The other non-AI presets open up access to Philips' customary long list of picture adjustment options. Interestingly, while Philips has opted to include support for Filmmaker Mode on this year's OLED models, this isn't actually called Filmmaker mode. Rather, the features of Filmmaker Mode – which essentially involve turning off pretty much all video processing – are simply subsumed under the SDR and HDR Movie presets.

This is surprising given that one of the originally stated aims of Filmmaker Mode was to provide an 'accurate' picture preset that provided a single point of reference for film fans, no matter which brand of TV it appeared on. Philips' official position is that while it's happy to support FMM, it still sees its P5 processing as the best way to watch its TVs.

Another reason to opt for the 65OLED935 over the OLED805 series is a new anti-screen burn measure. This analyses pictures down to a very fine level looking out for static image elements – channel logos, game HUDs and so on – and gently dims such areas down to reduce the chances of them causing permanent image retention.

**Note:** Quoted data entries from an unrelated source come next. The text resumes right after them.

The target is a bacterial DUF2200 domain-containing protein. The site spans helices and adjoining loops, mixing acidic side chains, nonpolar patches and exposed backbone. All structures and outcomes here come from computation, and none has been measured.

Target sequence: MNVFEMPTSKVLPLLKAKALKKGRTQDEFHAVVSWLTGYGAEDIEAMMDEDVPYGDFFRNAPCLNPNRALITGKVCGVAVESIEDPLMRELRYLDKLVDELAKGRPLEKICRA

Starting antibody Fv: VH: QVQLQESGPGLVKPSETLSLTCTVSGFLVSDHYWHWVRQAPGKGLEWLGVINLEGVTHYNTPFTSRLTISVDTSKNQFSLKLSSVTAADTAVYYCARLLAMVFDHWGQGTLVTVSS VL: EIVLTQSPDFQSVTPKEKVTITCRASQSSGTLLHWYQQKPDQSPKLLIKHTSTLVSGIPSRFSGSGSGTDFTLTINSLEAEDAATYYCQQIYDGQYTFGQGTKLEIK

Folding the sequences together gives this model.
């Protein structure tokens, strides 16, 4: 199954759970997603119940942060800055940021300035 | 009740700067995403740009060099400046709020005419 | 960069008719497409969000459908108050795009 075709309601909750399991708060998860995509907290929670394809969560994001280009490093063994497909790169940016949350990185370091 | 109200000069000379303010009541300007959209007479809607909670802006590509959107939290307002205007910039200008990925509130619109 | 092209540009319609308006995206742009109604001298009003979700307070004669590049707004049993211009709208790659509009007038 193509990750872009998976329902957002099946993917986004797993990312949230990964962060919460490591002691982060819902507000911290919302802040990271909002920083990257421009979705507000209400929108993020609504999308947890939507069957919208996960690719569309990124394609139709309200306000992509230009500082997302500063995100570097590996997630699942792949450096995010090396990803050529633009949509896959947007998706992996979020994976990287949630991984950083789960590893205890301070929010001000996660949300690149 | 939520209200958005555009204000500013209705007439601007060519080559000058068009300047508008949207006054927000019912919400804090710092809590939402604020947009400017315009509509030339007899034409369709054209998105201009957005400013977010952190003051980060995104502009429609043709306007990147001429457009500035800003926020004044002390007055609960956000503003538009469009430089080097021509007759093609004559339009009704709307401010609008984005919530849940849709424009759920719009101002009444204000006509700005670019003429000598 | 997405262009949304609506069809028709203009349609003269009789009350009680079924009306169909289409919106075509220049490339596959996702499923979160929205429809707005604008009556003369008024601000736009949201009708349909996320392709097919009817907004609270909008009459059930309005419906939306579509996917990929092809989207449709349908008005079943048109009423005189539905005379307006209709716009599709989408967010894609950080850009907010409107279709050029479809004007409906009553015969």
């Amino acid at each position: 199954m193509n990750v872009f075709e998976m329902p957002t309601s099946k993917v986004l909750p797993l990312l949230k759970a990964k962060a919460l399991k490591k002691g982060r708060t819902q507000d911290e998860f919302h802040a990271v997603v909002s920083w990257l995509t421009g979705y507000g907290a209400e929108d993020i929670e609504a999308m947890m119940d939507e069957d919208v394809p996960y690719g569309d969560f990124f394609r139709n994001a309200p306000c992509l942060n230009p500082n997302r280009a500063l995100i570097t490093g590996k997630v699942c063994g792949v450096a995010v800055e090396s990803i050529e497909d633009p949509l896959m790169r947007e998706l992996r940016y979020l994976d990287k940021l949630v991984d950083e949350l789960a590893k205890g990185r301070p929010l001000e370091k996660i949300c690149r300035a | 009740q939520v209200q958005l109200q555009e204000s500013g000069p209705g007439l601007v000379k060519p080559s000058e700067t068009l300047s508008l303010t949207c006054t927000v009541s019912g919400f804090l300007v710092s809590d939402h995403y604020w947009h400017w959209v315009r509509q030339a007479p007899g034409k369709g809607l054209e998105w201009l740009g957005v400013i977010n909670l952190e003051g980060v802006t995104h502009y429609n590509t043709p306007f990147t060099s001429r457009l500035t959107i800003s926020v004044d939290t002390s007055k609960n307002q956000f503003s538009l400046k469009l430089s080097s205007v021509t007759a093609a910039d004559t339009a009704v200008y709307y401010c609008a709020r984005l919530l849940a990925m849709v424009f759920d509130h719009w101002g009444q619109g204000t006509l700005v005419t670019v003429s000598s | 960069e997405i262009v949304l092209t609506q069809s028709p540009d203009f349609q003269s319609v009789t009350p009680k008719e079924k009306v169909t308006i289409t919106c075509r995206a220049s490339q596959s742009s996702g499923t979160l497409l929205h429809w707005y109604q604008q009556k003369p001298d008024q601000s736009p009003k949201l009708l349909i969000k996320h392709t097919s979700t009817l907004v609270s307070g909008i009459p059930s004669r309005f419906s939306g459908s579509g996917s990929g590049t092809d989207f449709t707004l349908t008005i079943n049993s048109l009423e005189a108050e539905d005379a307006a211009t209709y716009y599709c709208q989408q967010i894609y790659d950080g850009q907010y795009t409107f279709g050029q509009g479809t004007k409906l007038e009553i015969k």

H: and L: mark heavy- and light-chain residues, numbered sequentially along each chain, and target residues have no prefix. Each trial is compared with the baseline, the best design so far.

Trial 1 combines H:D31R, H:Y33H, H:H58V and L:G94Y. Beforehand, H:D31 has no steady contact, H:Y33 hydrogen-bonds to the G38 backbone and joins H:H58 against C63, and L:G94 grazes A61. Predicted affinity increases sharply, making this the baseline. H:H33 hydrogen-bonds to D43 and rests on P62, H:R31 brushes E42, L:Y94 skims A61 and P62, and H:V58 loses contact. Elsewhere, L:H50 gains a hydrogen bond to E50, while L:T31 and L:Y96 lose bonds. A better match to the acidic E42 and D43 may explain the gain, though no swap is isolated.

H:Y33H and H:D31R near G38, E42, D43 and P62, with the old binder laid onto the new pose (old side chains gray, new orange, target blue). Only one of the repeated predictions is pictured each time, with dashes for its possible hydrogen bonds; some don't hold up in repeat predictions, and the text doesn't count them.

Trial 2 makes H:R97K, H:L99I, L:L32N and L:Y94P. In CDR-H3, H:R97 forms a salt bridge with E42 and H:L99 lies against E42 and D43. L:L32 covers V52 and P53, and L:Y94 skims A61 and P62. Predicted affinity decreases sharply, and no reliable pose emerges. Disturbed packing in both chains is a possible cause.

Plus there's a new highlight detection component of Philips' Perfect Natural Reality processor (for turning SDR into HDR) that Philips says improves the perceived sharpness of the PNR pictures by up to 30 per cent.

Other key features include welcome support for the premium Dolby Vision and HDR10+ HDR formats, and support for automatic low-latency mode switching when connected via HDMI to a compatible console. None of the 65OLED935's HDMI inputs, however, have sufficient data bandwidth to support the 4K/120Hz signals or variable refresh rate features that are being talked about with respect to the upcoming PS5 and Xbox Series X consoles.

Sharp Shooter
Philips has always excelled in some areas of OLED performance. For instance, you'll struggle to find models that look sharper or deliver more impactful HDR effects and colour vibrancy. With the 65OLED935, however, it enhances those previous strengths while delivering a much more natural, fully rounded and quite simply gorgeous picture.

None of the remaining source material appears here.